Much importance was attributed to the "teḳufot," or changes of seasons. If the teḳufah of Ṭebet falls on a Wednesday or a Saturday, there will be famine. If the teḳufah of Nisan is on a Sunday, there will be war and death and snow. Some of these prognostications of later times were adapted from the Greeks. Thus, if the new moon of Ṭebet fell on a Sunday, it was taken to portend that the winter would be a good one. Moses ha-Darshan declared that if the teḳufah of Ṭebet fell within the first ten days of the month, grain would be dear. This is quoted by Issachar ibn Susan in his " 'Ibbur Shanim" (pp. 123b, 124a, Venice, 1579), which contains other weather-lore. In some weather-signs the position of the planets is taken into account. Thus, if a new moon occurs in the mansion of Mars, the month will be warm and rainy; if in the mansion of Mercury, windy and dusty. If the teḳufah happens when the sun is in the zenith, the year will be a warm one; when Venus is in the ascendancy, a rainy one; etc.

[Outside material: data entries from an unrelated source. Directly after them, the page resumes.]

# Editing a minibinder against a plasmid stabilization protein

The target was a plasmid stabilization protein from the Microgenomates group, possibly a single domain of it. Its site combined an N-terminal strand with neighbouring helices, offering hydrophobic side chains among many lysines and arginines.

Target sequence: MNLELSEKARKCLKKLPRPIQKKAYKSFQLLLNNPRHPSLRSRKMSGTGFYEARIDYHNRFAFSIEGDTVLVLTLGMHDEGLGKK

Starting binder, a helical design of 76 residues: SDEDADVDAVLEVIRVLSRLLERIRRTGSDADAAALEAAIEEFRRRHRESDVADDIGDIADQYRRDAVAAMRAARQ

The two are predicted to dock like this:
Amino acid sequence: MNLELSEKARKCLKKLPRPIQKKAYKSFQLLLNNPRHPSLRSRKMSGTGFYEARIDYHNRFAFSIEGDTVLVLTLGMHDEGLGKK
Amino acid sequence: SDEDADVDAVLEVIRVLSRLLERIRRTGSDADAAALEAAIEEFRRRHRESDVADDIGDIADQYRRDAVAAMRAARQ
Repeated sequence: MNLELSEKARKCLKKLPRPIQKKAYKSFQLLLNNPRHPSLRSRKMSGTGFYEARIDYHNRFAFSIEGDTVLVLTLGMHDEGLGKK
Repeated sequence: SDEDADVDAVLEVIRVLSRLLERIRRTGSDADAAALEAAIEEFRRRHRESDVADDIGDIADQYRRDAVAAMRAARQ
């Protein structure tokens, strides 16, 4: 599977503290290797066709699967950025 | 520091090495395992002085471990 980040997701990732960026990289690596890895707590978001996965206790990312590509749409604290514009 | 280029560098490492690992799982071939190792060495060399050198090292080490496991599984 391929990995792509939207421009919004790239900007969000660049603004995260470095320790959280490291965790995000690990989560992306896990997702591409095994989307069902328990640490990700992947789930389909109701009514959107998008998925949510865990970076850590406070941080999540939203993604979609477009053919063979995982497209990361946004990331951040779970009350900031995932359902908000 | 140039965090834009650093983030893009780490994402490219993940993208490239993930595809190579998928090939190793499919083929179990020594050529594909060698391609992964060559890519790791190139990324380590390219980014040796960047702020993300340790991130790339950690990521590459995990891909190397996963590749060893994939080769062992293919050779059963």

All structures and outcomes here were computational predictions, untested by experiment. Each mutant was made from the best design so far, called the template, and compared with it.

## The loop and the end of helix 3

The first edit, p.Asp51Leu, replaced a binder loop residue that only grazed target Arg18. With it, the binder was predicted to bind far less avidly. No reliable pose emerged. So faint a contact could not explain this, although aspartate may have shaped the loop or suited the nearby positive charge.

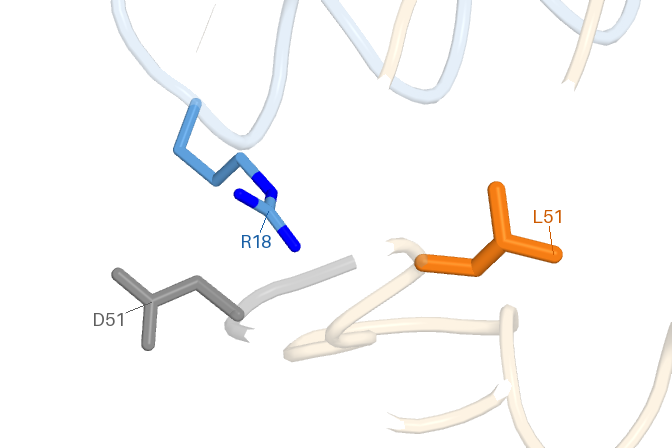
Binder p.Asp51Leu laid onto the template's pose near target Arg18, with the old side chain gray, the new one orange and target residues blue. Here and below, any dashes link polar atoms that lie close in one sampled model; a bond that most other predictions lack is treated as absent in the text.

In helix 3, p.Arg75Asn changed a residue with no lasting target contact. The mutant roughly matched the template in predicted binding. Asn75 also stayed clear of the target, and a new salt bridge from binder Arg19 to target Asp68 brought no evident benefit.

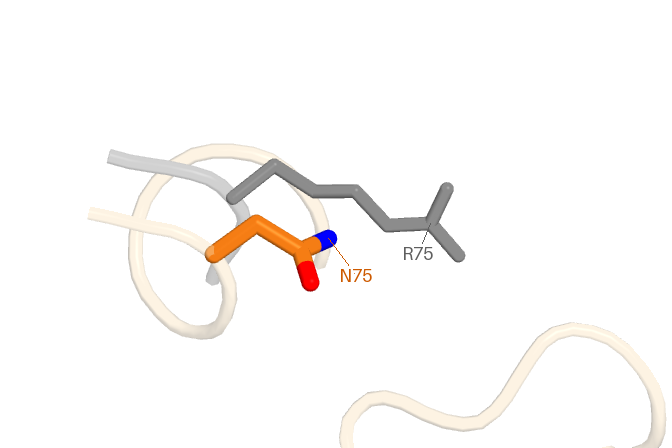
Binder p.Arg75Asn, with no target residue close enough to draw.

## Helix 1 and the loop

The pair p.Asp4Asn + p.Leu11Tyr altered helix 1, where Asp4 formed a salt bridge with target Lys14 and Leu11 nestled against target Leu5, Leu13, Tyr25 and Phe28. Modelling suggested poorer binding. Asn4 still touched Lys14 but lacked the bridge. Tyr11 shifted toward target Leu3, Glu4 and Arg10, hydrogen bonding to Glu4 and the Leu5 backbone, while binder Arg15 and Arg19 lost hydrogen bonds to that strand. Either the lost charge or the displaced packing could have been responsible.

Many of the larger Maḥzorim contain items of this kind; as, for example, the Roman Maḥzor edited by Luzzatto and the Vitry Maḥzor. So, too, in the "Sefer Yeraḥme'el" there is an elaborate treatise on meteorology, containing prognostications based on the occurrence of rain on certain days, or of thunder on such days. Thus, if it rains on the new moon of Nisan, there will be death among the cattle.
- M. Gaster, Jewish Weather-Lore, in Jew. Chron. Nov. 13, 1891, pp. 7-8.